Southey, Mary-Harriet (1784–1811)
Mary-Harriet Southey (1784–1811): Daughter of Southey’s old Lisbon acquaintance, Richard Sealy (c. 1752–1821). She married Henry Herbert Southey in 1809.
Mary-Harriet Southey (1784–1811): Daughter of Southey’s old Lisbon acquaintance, Richard Sealy (c. 1752–1821). She married Henry Herbert Southey in 1809.
Robert Southey, Senior (1745–1792): Southey’s father. A failed Bristol linen-draper, he was briefly imprisoned in 1792 ‘for a bill endorsed for a deceitful friend’. His release was secured by Elizabeth Tyler. He died in December 1792, after what his eldest son described as a ‘long’ decline.
Robert Castle Southey (1813–1828): Son of Tom and Sarah; born 14 December 1813, died 20 July 1828.
Sarah Southey (née Castle; 1782–1849): The daughter of a lawyer from Durham. She married Tom Southey in June 1810. Their nine surviving children were born between 1811–1824.
Thomas (‘Tom'; 1777–1838)Sailor and farmer. Southey’s younger brother and the one to whom he was in the 1790s closest. Tom entered the navy as a midshipman at the age of 12, saw action in several major battles of the French revolutionary wars (including Cape St Vincent and Copenhagen), was captured on one occasion, wounded on several others, and was made a lieutenant as reward for his bravery in the fight between Mars and L’Hercule on 21 April 1798.
Thomas Southey (1748–1811): Younger brother and at one time the business partner of Southey’s father, Robert Southey Senior. He was the beneficiary of the will of John Southey, to Southey’s envy and dismay, thus becoming a rich man. He spent his later years in Taunton, Somerset. Although unmarried, childless, and wealthy Thomas Southey was on distant terms with his brother Robert’s sons. Thomas Southey’s Will held no surprises — it cut his nephews off without a penny, ‘his last boast being ... that no one of his own name should ever be a shilling the better for him’.
John Spedding (1770–1851): Of Mirehouse, near Keswick. A boyhood friend of Wordsworth who became a close friend of the Southey family.
Percy Bysshe Shelley: (1792–1822): Eldest son of the wealthy Sussex landowner, baronet and MP, Sir Timothy Shelley (1753–1844). He became a published poet and novelist while still at Eton and was expelled from University College, Oxford, in March 1811 for writing The Necessity of Atheism (1811). In August 1811 he eloped with, and married, Harriet Westbrook (1795–1816), causing a temporary breakdown in relations with his family.

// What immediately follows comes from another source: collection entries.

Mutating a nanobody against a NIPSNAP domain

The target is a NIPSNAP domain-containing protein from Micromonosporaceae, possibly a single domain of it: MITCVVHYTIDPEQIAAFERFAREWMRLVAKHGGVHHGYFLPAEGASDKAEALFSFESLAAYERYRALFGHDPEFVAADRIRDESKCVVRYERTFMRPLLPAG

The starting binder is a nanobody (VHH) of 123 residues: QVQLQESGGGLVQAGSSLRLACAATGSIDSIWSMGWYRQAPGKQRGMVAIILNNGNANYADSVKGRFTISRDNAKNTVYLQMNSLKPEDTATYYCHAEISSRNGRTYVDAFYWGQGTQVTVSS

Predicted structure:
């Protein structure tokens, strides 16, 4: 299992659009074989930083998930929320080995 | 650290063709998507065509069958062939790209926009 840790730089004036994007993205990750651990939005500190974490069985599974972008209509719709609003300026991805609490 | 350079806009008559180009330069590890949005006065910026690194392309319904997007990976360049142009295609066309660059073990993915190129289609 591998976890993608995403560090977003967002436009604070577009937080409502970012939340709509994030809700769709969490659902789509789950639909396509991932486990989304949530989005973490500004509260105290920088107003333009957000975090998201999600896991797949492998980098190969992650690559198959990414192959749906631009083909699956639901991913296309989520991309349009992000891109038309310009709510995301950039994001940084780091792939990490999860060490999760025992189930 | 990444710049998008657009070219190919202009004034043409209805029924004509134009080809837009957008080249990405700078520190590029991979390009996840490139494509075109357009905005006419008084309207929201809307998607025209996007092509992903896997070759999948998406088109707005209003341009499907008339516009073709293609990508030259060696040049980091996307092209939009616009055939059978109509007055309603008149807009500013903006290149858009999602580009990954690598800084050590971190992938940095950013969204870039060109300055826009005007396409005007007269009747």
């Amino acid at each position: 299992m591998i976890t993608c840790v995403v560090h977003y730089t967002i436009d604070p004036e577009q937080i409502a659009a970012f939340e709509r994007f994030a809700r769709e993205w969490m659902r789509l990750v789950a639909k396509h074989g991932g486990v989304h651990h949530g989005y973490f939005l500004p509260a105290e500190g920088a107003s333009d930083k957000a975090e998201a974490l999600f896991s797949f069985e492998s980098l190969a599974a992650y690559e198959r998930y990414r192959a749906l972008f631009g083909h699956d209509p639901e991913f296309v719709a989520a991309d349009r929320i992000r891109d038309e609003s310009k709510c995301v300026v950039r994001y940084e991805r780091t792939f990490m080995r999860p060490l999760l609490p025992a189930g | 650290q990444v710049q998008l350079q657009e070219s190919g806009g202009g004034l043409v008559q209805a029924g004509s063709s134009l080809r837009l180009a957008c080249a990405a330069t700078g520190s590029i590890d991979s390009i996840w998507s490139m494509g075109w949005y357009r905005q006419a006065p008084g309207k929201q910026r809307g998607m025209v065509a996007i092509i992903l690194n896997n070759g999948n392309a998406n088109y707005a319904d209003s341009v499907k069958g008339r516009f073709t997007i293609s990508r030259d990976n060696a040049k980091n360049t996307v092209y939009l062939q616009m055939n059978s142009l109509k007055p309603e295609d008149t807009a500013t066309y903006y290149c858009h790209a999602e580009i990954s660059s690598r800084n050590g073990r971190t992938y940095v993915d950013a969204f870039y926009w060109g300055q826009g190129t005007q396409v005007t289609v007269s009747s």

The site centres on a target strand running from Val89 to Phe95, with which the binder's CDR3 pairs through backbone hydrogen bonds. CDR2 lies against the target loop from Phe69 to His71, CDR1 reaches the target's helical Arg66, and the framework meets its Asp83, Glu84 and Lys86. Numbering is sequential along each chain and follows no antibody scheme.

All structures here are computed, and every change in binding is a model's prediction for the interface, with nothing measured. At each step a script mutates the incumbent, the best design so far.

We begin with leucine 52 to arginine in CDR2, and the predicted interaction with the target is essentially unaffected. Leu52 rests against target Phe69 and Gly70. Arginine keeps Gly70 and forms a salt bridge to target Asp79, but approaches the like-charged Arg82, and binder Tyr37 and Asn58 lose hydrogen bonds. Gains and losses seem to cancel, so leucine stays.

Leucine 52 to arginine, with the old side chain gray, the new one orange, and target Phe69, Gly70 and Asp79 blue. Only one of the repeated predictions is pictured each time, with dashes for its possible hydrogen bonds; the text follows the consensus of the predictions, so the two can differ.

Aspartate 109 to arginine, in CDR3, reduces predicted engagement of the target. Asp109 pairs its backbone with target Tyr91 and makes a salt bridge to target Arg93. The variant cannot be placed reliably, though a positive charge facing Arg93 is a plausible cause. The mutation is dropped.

Samuel Simpson (1802–1881): An inveterate autograph hunter, Simpson wrote to Southey in 1821 and 1826, asking for Southey’s autograph. On both occasions Southey declined, sending Simpson humorous poems instead. Simpson’s identity is hard to be sure of, but he may have been the Samuel Simpson, born in Lancaster in 1802 and son of John Simpson (1779–1846), a retired West India merchant.
Harriet Shelley (née Westbrook; 1795–1816): Shelley’s first wife. They eloped and married in 1811. They had two children, but Shelley left her in 1814. She committed suicide two years later.